■ Activity ■
From the line containing "L54R and L52H" down to the line containing "## Candidate 8", copy out the entries below exactly, both lines included, and nothing else; pictures do not belong in the copy.

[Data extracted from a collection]
....................
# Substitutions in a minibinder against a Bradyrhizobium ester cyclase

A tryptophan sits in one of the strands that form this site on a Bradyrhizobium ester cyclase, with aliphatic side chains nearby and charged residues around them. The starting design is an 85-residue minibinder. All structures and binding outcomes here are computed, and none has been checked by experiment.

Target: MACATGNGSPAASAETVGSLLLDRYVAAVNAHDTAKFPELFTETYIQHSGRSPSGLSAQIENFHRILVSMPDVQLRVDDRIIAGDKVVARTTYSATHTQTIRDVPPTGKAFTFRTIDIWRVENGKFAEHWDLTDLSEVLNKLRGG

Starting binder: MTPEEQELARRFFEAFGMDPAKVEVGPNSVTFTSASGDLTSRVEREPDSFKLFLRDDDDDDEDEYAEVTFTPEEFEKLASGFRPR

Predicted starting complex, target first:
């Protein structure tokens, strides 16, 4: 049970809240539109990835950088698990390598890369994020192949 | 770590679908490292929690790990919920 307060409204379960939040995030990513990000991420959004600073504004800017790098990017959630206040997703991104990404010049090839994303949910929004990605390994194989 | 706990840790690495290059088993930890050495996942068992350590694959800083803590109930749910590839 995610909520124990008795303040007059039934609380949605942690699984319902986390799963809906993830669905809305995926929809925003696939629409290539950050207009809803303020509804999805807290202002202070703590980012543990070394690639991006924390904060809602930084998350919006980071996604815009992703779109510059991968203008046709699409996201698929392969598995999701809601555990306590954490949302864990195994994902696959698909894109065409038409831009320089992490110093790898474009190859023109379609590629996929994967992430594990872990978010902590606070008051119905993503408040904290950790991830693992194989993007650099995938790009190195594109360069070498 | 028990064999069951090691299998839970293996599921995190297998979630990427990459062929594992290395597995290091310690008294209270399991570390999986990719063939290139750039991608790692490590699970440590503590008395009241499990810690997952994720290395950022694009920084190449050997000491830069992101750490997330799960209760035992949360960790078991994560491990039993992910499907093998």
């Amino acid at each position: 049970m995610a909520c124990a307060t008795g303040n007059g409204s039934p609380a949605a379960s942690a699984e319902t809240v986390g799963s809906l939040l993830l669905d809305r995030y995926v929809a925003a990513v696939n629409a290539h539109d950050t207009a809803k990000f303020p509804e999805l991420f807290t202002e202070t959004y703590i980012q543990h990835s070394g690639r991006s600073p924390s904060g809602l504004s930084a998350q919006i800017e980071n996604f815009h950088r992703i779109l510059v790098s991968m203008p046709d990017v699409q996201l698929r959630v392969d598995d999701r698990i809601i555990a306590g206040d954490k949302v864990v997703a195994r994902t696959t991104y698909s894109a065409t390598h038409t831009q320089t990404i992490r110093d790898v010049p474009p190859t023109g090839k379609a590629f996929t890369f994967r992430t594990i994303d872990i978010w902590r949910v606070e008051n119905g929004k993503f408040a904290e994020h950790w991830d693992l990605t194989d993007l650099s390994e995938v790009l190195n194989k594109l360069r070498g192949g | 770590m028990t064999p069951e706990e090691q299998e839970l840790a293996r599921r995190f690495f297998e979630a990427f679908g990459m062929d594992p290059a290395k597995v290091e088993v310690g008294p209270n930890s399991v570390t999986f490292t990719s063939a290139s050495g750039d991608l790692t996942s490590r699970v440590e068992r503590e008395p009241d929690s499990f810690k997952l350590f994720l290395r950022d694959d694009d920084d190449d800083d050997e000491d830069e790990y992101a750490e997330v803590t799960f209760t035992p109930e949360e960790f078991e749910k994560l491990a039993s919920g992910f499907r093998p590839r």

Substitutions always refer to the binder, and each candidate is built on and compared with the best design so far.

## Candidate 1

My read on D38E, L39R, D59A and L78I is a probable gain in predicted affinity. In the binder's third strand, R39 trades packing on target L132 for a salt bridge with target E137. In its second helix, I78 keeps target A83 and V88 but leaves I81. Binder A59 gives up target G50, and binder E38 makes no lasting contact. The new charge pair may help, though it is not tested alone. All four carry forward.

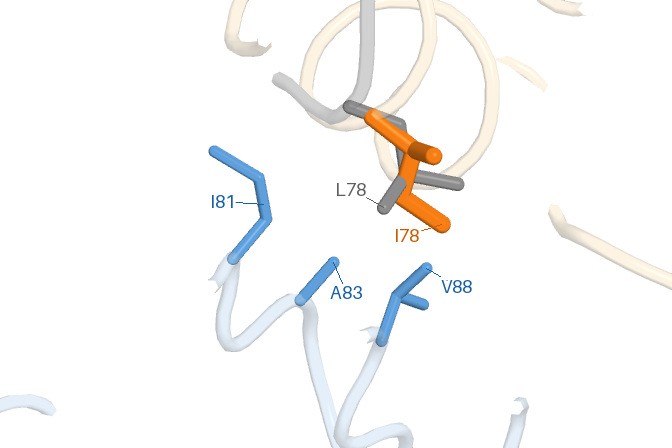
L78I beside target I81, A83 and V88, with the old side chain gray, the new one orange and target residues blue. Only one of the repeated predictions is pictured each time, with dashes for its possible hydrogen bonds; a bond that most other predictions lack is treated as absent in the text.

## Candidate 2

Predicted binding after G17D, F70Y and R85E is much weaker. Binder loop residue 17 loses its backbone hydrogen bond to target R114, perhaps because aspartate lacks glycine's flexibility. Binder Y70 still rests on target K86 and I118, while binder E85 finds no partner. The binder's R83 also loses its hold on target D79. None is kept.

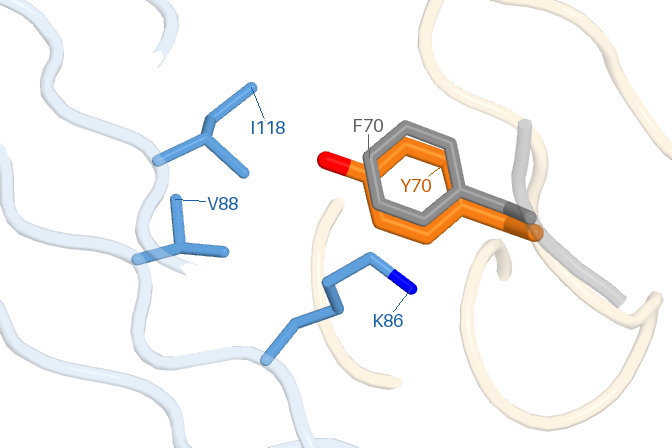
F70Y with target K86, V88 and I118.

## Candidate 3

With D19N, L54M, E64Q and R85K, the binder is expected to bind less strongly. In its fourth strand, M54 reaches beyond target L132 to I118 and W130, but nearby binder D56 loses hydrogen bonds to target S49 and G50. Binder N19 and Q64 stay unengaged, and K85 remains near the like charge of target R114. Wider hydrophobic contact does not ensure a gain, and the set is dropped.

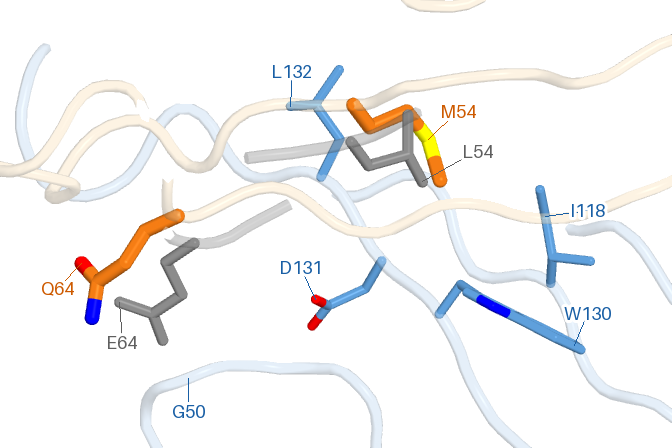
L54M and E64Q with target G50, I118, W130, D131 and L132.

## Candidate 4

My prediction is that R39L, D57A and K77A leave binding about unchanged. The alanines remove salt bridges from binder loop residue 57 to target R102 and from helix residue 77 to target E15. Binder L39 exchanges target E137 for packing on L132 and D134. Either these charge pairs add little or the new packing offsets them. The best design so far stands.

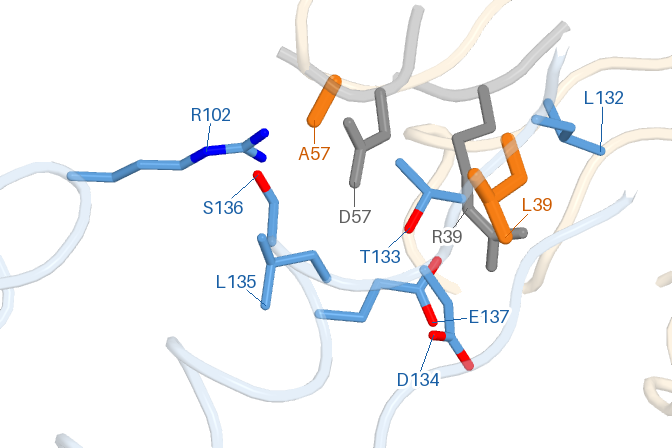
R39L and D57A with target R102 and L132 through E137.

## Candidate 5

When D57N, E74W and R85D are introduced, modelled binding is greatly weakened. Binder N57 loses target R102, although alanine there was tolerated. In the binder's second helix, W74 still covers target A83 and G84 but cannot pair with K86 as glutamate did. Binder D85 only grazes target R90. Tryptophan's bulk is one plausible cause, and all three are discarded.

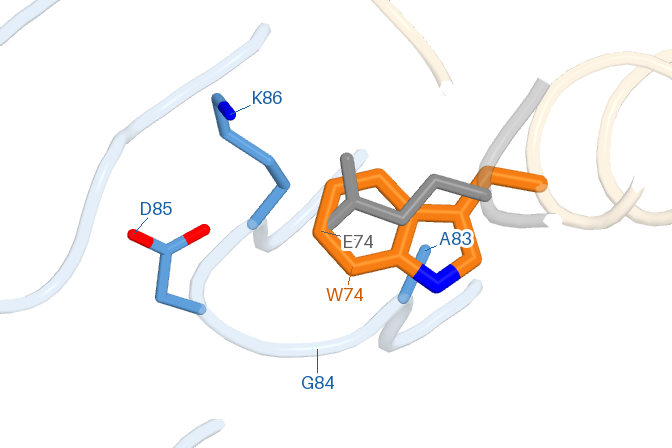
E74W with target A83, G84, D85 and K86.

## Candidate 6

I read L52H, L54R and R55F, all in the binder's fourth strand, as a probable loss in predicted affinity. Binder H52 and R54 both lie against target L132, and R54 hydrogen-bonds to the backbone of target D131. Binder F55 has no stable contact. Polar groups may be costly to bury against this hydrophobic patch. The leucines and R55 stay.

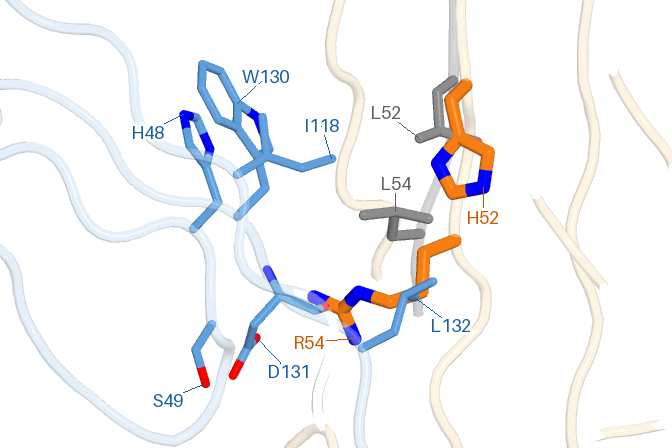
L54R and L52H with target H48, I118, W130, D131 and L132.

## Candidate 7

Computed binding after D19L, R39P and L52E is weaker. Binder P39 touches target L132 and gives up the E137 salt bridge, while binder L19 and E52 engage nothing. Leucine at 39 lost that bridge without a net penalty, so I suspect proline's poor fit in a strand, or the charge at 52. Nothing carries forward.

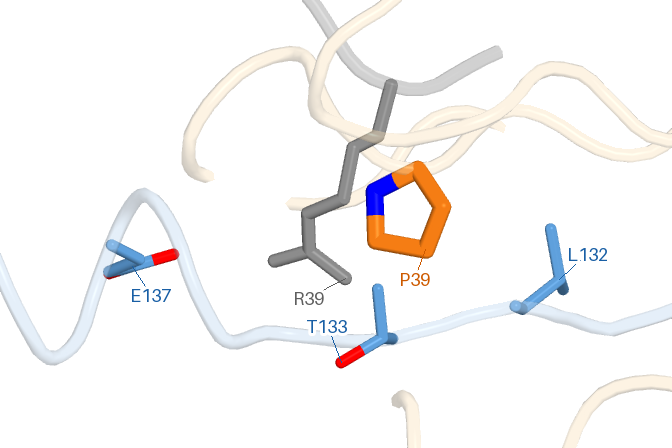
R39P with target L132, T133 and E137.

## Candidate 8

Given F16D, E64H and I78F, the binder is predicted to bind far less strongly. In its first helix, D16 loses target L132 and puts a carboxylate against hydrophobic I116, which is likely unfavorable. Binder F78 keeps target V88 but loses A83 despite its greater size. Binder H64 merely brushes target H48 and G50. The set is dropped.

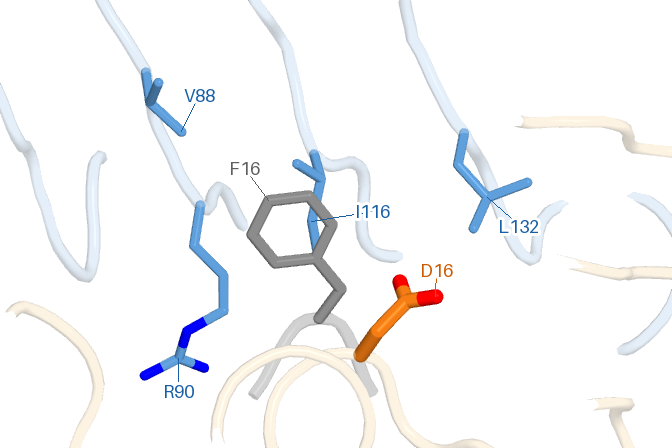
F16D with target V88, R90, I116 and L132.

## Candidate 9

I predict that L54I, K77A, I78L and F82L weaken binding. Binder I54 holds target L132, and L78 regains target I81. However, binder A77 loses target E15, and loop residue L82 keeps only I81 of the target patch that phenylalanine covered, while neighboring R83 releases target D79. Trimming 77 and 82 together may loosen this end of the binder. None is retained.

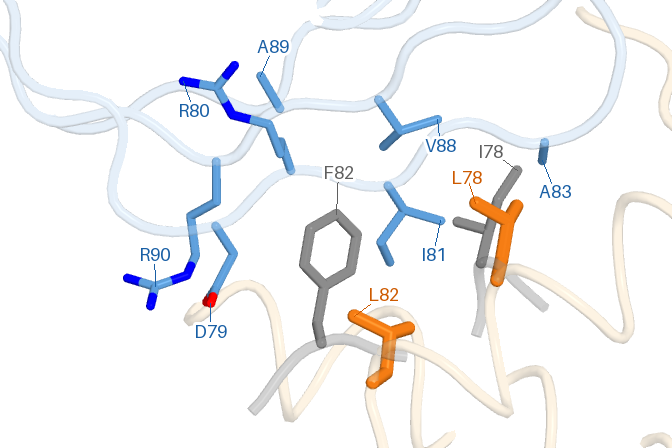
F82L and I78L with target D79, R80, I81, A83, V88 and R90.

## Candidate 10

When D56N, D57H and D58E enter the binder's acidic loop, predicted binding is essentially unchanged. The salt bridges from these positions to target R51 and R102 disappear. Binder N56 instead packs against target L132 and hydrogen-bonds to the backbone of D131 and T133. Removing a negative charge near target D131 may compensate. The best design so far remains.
....................
■ Written answer ■
L54R and L52H with target H48, I118, W130, D131 and L132.

## Candidate 7

Computed binding after D19L, R39P and L52E is weaker. Binder P39 touches target L132 and gives up the E137 salt bridge, while binder L19 and E52 engage nothing. Leucine at 39 lost that bridge without a net penalty, so I suspect proline's poor fit in a strand, or the charge at 52. Nothing carries forward.

R39P with target L132, T133 and E137.

## Candidate 8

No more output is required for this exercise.